Эх, прошло времячко недавнее, постаивал Козьма у своего станка, в субботу получал получку – и домой, горя не знал. Точил детали по своему умению, и никто ему локти не подбивал. Теперь же опутан он был этими языкатыми, и раньше, чем созревала в голове думка и спускалась в горло, сложиться в подходящие слова, – раньше того, не давая ему додумать, Гутовский и Пумпянский подсовывали ему ответ, и даже сразу несколько ответов. Вот это особенно его оглушало: что сразу – несколько! И все ответы – быстрые, все – разные, и все – правильные.
О самом-то непонятном: так как же братцы мы сами-то, между собой, взаправдоху, – подкреплять нам русскую оборону аль нет?
Прежде всего: эта война – вредна для освободительной борьбы рабочего класса. А с другой стороны, все народы имеют право на самозащиту. А самозащита может привести и к революционному перевороту. А значит, оборона страны
Так мы-то, значит, выходит, эти…
Тс-с-с! Ни слова дальше, товарищ! «Оборонец» – это позорнейшая кличка, клеймо пособников реакционной клики. Мы же –
Так стало быть это… Работать? Во всю мочь?

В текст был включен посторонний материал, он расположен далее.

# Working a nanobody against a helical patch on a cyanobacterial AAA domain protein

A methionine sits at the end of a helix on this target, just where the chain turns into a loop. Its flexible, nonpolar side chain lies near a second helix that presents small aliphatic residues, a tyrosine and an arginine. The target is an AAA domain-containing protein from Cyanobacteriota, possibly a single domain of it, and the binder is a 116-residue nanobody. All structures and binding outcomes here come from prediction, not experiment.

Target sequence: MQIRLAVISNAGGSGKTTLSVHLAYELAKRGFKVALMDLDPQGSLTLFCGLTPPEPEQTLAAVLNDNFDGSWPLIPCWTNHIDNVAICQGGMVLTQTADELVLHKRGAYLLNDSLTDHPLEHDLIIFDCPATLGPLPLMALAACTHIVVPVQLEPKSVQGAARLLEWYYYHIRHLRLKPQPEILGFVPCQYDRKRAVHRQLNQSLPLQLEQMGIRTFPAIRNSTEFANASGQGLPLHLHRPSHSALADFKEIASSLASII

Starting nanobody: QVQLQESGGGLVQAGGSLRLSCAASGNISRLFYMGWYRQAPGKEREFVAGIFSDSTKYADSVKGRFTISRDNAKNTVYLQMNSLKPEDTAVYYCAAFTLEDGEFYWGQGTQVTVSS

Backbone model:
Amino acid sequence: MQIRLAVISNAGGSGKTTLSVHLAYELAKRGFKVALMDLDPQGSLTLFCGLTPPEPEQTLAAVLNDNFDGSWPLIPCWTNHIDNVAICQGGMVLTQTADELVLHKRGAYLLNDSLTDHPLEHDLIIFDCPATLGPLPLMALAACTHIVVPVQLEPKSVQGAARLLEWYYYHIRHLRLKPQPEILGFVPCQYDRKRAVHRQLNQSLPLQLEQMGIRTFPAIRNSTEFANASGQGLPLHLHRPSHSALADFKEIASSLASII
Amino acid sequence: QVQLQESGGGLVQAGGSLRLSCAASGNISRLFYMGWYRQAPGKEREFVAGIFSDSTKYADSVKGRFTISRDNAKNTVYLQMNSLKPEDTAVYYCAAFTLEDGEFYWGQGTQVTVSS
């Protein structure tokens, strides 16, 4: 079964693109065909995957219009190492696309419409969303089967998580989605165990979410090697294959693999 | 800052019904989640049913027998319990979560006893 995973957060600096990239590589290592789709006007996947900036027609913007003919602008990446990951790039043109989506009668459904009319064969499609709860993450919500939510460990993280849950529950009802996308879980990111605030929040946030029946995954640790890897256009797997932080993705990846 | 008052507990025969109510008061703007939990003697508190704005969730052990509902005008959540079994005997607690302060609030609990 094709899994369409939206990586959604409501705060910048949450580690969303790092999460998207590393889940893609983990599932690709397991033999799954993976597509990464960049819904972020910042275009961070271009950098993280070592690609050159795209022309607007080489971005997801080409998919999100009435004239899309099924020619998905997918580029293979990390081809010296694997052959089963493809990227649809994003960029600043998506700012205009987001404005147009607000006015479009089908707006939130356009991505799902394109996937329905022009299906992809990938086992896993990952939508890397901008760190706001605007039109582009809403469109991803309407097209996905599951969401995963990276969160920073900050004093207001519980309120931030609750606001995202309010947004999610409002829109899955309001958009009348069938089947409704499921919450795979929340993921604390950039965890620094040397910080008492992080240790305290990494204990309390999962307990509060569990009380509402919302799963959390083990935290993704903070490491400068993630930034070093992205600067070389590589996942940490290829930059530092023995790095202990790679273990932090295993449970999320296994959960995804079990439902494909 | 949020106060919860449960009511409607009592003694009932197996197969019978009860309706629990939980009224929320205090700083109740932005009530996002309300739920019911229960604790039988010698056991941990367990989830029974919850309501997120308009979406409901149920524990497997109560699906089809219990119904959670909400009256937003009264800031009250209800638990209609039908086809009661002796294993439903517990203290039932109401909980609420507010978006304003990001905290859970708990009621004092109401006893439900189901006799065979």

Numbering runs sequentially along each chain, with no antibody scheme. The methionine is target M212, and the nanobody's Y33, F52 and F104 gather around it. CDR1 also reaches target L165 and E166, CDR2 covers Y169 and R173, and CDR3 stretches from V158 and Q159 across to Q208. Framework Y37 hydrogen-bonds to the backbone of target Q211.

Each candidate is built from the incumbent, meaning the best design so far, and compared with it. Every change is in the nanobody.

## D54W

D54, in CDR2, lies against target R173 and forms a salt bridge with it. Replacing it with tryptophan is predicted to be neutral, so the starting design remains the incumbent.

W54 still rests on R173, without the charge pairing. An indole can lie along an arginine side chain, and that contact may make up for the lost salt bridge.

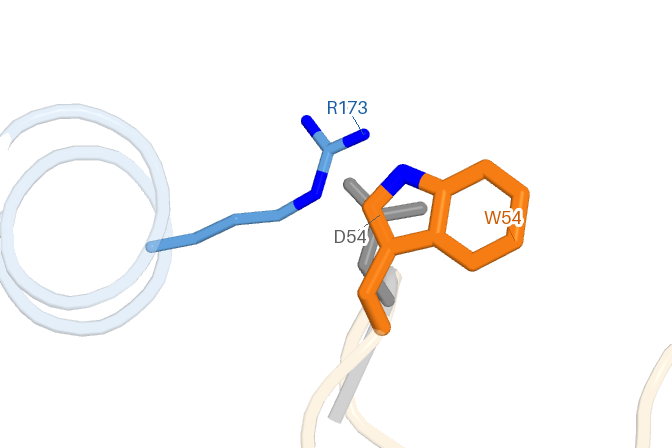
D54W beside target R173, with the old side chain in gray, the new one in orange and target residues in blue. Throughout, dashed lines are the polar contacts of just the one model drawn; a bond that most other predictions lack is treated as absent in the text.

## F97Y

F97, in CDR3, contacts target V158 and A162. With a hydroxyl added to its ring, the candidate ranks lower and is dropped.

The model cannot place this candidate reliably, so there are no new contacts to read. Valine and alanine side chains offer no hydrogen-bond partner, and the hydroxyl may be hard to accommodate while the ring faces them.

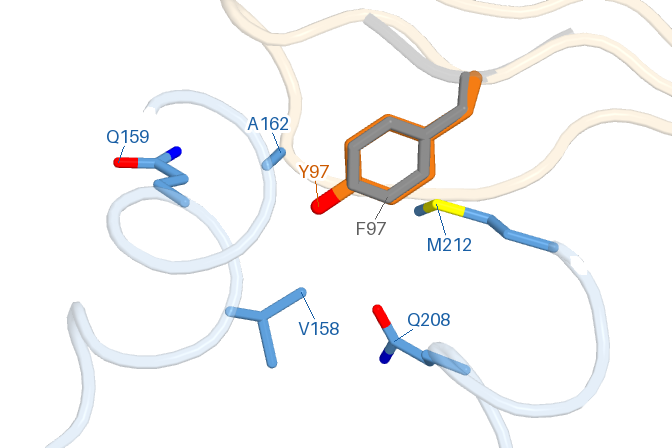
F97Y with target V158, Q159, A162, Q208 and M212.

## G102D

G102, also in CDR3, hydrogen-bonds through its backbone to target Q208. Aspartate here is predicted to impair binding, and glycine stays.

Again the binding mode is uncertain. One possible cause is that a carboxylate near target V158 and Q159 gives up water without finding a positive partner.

Тш-ш-ш! Промышленную мобилизацию, Кузьма Антоныч, надо понимать не в узкотехническом смысле, а как мобилизацию общественно-политическую, то есть не дать мобилизоваться одним цензовым слоям. Однако, например, под видом мобилизации военизация заводов есть величайшая опасность для интересов рабочего класса – это новая форма фабричного феодализма.
У Гутовского были сильно уши оттопырены от рождения, а на них – накинуты проволочки очков, а глаза и через очки такие метучие, поворотливые, бросчивые.
Да-а-а, покручивал Козьма головой на науку, и молодая прегустая русая шапка его волос пошевеливалась, рассыпáлась, закидывал её рукой на место. И учителя-то его были по тридцати лет, моложе его самого на пять, а всю эту премудрость прочли же когда-то, ухватили, приспособили. Спасибо помогали, а то ведь загинешь тут, в комнатёнке этой.
А коли так – чем же нам от фидеолизма отстояться? Тогда – забастовкою, ничем больше?